The picture above is of the ¥99 store a little further up the road from the East Gate of the Nakamiya campus. It stocks groceries, crockery, snacks, budget toiletries and practical domestic goods. It is popular amongst both native residents and foreign students, and boasts a convenient location next to the bus stop for buses towards Hirakata-shi Station. It offers hot cooked sweet potatoes at the check-out counter, which sit in an incubator being cooked until bought, the odour of which permeates the entire store. Due to its limited stock within each category of goods it offers, shoppers often spend only little time in this store. This results in the jingle played over the PA system being short and repetative, the lyrics: "shop, at Kyuu, at Kyuu, Kyuu Kyuu Kyuu!", 'kyuu' being Japanese for 'nine'. That is the 'Kyuu Kyuu store'.

The picture below shows a Lawson situated opposite the Kyuu Kyuu store. The rival to 7/11 as the most dominant 'konbini', Lawson offers fried meats and carbohydrates, and 'dango', a type of handheld Japanese dumpling, available with a variety of fillings including curry.
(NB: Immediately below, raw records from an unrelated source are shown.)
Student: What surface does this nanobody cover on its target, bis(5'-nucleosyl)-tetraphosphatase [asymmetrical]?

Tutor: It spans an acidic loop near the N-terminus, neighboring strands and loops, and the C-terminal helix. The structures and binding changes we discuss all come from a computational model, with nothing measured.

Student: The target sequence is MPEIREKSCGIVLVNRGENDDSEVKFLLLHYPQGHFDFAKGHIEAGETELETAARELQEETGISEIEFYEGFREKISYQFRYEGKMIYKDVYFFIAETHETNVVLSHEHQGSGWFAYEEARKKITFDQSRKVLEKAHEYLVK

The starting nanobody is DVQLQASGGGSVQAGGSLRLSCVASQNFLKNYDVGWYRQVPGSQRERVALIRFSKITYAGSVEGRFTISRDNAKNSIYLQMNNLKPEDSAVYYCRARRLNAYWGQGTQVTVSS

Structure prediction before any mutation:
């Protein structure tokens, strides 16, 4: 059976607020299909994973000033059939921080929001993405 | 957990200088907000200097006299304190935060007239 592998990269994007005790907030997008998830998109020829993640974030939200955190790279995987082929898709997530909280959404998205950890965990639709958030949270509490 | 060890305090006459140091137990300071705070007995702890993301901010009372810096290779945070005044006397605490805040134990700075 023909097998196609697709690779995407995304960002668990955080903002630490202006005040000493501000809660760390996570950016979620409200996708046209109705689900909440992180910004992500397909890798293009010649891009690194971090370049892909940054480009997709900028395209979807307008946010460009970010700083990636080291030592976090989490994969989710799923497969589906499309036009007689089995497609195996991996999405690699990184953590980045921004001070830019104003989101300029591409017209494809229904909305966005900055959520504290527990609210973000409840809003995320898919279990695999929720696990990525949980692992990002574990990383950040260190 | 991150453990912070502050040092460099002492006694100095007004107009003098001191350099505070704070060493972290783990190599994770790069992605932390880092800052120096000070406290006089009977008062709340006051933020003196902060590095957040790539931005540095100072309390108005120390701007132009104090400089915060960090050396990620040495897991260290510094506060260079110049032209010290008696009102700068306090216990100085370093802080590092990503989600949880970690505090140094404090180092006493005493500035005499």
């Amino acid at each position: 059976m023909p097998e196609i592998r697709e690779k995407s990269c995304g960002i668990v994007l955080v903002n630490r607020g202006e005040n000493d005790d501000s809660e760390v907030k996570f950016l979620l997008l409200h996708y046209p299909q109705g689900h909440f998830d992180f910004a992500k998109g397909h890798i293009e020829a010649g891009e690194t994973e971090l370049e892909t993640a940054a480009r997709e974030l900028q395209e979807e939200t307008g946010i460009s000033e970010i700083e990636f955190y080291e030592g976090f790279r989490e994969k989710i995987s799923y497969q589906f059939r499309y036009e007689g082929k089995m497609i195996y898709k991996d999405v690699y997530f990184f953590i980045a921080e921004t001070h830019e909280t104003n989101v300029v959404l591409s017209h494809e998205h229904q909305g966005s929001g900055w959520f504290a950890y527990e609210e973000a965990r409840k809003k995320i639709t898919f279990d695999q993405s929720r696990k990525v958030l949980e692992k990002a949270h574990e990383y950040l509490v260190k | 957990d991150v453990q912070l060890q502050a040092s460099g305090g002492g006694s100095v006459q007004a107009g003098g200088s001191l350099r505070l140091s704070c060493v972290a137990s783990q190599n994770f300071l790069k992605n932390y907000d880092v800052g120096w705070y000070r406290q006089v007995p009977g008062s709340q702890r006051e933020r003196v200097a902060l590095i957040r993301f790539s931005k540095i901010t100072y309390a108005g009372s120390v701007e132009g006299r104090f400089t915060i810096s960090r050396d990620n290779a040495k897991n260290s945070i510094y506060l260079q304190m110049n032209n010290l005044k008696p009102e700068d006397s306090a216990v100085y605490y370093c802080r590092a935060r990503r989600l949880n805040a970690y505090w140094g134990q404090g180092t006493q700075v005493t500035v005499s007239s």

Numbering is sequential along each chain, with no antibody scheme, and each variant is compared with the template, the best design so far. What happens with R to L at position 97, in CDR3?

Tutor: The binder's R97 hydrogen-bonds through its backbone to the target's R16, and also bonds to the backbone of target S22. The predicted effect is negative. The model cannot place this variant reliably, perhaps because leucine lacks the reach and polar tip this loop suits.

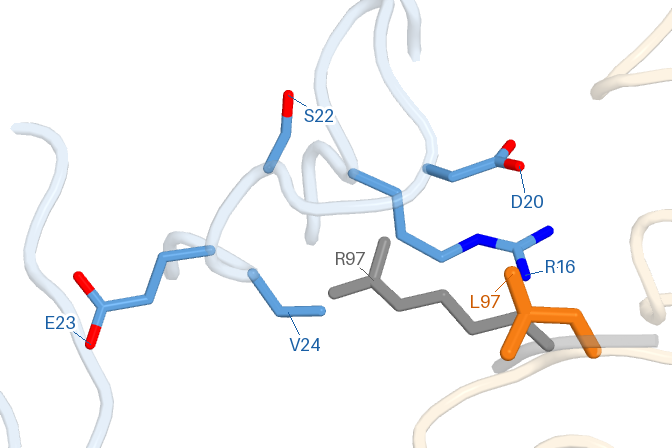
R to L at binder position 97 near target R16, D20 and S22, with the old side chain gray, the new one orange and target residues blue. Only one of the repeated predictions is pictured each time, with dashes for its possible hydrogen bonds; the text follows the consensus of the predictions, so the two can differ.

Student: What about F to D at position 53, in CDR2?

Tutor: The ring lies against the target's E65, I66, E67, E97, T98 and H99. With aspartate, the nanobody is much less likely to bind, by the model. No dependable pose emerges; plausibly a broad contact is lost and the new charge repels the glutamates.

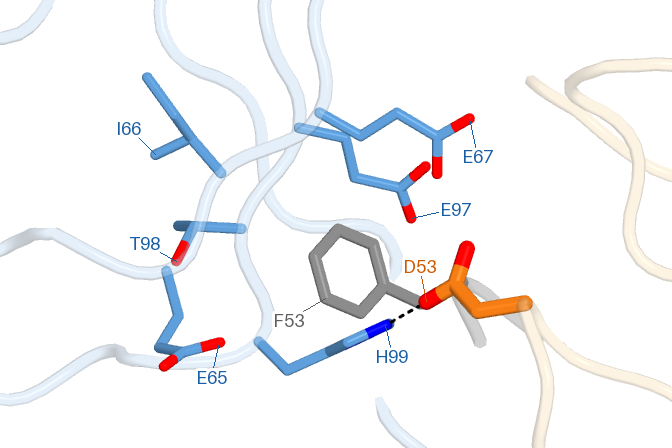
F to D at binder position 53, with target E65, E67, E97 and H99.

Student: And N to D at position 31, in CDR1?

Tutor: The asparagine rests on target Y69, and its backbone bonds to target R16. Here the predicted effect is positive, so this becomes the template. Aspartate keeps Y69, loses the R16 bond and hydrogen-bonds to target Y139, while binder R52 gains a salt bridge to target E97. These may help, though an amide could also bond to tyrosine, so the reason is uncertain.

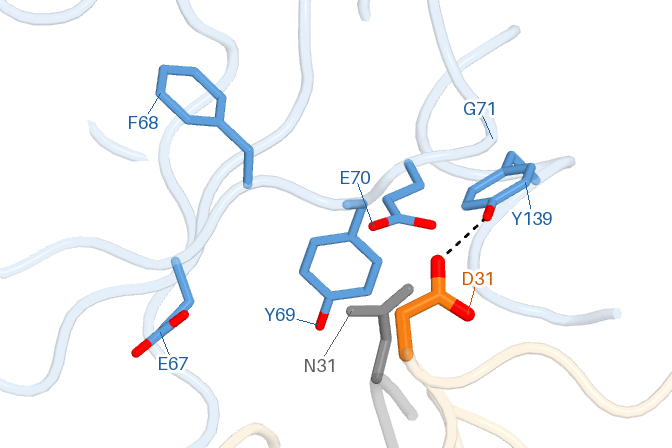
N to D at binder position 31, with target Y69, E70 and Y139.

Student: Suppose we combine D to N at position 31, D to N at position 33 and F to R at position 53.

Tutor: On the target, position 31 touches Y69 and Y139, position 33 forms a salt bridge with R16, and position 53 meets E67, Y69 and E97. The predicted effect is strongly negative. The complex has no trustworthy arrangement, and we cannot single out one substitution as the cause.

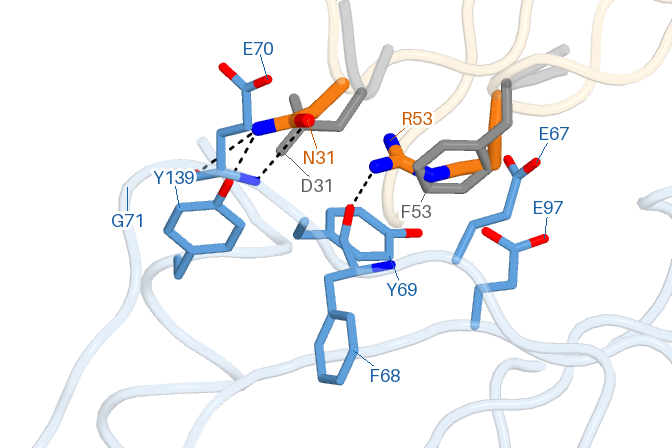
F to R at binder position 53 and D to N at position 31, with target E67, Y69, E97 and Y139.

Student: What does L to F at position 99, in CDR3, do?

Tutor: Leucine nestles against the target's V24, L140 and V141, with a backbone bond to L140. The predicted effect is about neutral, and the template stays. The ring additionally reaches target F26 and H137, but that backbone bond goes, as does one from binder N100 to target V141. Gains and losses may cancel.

While Lawson and the Kyuu Kyuu store have their own variety of fast food flavours, it is naturally 7/11 that takes the crown with its 'oden', vegetables that sit stewing in a hot broth in front of the counter and gently release their flavourful steam into the rest of the shop. This combined with their own brand of fried food makes 7/11 the ultimate fast food solution for many a customer. Unfortunately it is 7/11 company policy that no photos be taken inside the premises by customers, according to the till workers of the Shiminbyouinmae, Hirakata branch, and are very quick to stop people from taking photgraphs of their oden.